# Exercise details
The entries are given below. Output each one unchanged.

# Input for this task
-- -- --

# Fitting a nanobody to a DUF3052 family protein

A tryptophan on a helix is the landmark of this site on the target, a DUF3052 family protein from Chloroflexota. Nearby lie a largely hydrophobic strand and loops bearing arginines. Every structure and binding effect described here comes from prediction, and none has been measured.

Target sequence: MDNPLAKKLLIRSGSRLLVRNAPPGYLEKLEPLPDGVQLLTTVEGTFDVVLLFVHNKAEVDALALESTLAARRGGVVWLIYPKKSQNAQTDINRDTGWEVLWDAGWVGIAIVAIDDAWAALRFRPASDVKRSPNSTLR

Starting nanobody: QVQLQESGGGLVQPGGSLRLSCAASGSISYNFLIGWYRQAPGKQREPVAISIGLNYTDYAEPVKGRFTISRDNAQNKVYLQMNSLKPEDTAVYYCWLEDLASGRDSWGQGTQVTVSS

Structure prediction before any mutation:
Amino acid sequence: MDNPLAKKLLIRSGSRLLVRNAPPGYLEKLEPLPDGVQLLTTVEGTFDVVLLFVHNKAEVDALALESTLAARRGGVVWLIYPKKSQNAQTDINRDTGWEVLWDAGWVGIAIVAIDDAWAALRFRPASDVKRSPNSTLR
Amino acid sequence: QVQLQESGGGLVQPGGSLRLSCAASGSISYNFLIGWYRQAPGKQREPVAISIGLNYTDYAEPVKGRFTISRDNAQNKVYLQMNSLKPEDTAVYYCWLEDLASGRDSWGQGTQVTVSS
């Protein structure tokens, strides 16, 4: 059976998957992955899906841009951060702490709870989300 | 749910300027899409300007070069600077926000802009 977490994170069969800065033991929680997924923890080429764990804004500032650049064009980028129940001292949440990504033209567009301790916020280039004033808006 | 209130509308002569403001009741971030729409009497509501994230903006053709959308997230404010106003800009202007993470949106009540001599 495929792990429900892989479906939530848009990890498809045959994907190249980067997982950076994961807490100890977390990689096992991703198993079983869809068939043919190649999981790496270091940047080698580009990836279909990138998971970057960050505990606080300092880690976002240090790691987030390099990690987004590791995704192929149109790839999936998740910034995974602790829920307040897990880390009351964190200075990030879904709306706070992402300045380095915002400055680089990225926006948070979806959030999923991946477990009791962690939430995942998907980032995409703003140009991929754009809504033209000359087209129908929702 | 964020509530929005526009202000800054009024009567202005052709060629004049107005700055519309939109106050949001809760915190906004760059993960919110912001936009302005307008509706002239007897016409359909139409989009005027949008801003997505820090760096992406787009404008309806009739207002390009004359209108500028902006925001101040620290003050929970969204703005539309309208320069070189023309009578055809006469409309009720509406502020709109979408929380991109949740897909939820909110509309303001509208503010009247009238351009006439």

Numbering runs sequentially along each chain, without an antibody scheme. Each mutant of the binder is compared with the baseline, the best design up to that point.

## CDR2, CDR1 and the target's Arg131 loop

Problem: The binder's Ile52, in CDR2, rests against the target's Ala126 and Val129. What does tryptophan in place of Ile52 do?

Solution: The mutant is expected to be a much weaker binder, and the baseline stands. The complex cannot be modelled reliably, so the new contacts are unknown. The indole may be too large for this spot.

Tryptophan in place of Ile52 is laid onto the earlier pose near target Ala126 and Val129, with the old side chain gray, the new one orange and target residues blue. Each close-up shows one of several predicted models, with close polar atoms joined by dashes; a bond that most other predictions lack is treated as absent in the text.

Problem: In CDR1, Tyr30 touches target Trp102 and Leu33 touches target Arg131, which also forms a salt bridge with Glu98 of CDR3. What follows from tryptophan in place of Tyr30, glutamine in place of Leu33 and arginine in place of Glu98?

-- -- --

# Result below
# Fitting a nanobody to a DUF3052 family protein

A tryptophan on a helix is the landmark of this site on the target, a DUF3052 family protein from Chloroflexota. Nearby lie a largely hydrophobic strand and loops bearing arginines. Every structure and binding effect described here comes from prediction, and none has been measured.

Target sequence: MDNPLAKKLLIRSGSRLLVRNAPPGYLEKLEPLPDGVQLLTTVEGTFDVVLLFVHNKAEVDALALESTLAARRGGVVWLIYPKKSQNAQTDINRDTGWEVLWDAGWVGIAIVAIDDAWAALRFRPASDVKRSPNSTLR

Starting nanobody: QVQLQESGGGLVQPGGSLRLSCAASGSISYNFLIGWYRQAPGKQREPVAISIGLNYTDYAEPVKGRFTISRDNAQNKVYLQMNSLKPEDTAVYYCWLEDLASGRDSWGQGTQVTVSS

Structure prediction before any mutation:
Amino acid sequence: MDNPLAKKLLIRSGSRLLVRNAPPGYLEKLEPLPDGVQLLTTVEGTFDVVLLFVHNKAEVDALALESTLAARRGGVVWLIYPKKSQNAQTDINRDTGWEVLWDAGWVGIAIVAIDDAWAALRFRPASDVKRSPNSTLR
Amino acid sequence: QVQLQESGGGLVQPGGSLRLSCAASGSISYNFLIGWYRQAPGKQREPVAISIGLNYTDYAEPVKGRFTISRDNAQNKVYLQMNSLKPEDTAVYYCWLEDLASGRDSWGQGTQVTVSS
């Protein structure tokens, strides 16, 4: 059976998957992955899906841009951060702490709870989300 | 749910300027899409300007070069600077926000802009 977490994170069969800065033991929680997924923890080429764990804004500032650049064009980028129940001292949440990504033209567009301790916020280039004033808006 | 209130509308002569403001009741971030729409009497509501994230903006053709959308997230404010106003800009202007993470949106009540001599 495929792990429900892989479906939530848009990890498809045959994907190249980067997982950076994961807490100890977390990689096992991703198993079983869809068939043919190649999981790496270091940047080698580009990836279909990138998971970057960050505990606080300092880690976002240090790691987030390099990690987004590791995704192929149109790839999936998740910034995974602790829920307040897990880390009351964190200075990030879904709306706070992402300045380095915002400055680089990225926006948070979806959030999923991946477990009791962690939430995942998907980032995409703003140009991929754009809504033209000359087209129908929702 | 964020509530929005526009202000800054009024009567202005052709060629004049107005700055519309939109106050949001809760915190906004760059993960919110912001936009302005307008509706002239007897016409359909139409989009005027949008801003997505820090760096992406787009404008309806009739207002390009004359209108500028902006925001101040620290003050929970969204703005539309309208320069070189023309009578055809006469409309009720509406502020709109979408929380991109949740897909939820909110509309303001509208503010009247009238351009006439």

Numbering runs sequentially along each chain, without an antibody scheme. Each mutant of the binder is compared with the baseline, the best design up to that point.

## CDR2, CDR1 and the target's Arg131 loop

Problem: The binder's Ile52, in CDR2, rests against the target's Ala126 and Val129. What does tryptophan in place of Ile52 do?

Solution: The mutant is expected to be a much weaker binder, and the baseline stands. The complex cannot be modelled reliably, so the new contacts are unknown. The indole may be too large for this spot.

Tryptophan in place of Ile52 is laid onto the earlier pose near target Ala126 and Val129, with the old side chain gray, the new one orange and target residues blue. Each close-up shows one of several predicted models, with close polar atoms joined by dashes; a bond that most other predictions lack is treated as absent in the text.

Problem: In CDR1, Tyr30 touches target Trp102 and Leu33 touches target Arg131, which also forms a salt bridge with Glu98 of CDR3. What follows from tryptophan in place of Tyr30, glutamine in place of Leu33 and arginine in place of Glu98?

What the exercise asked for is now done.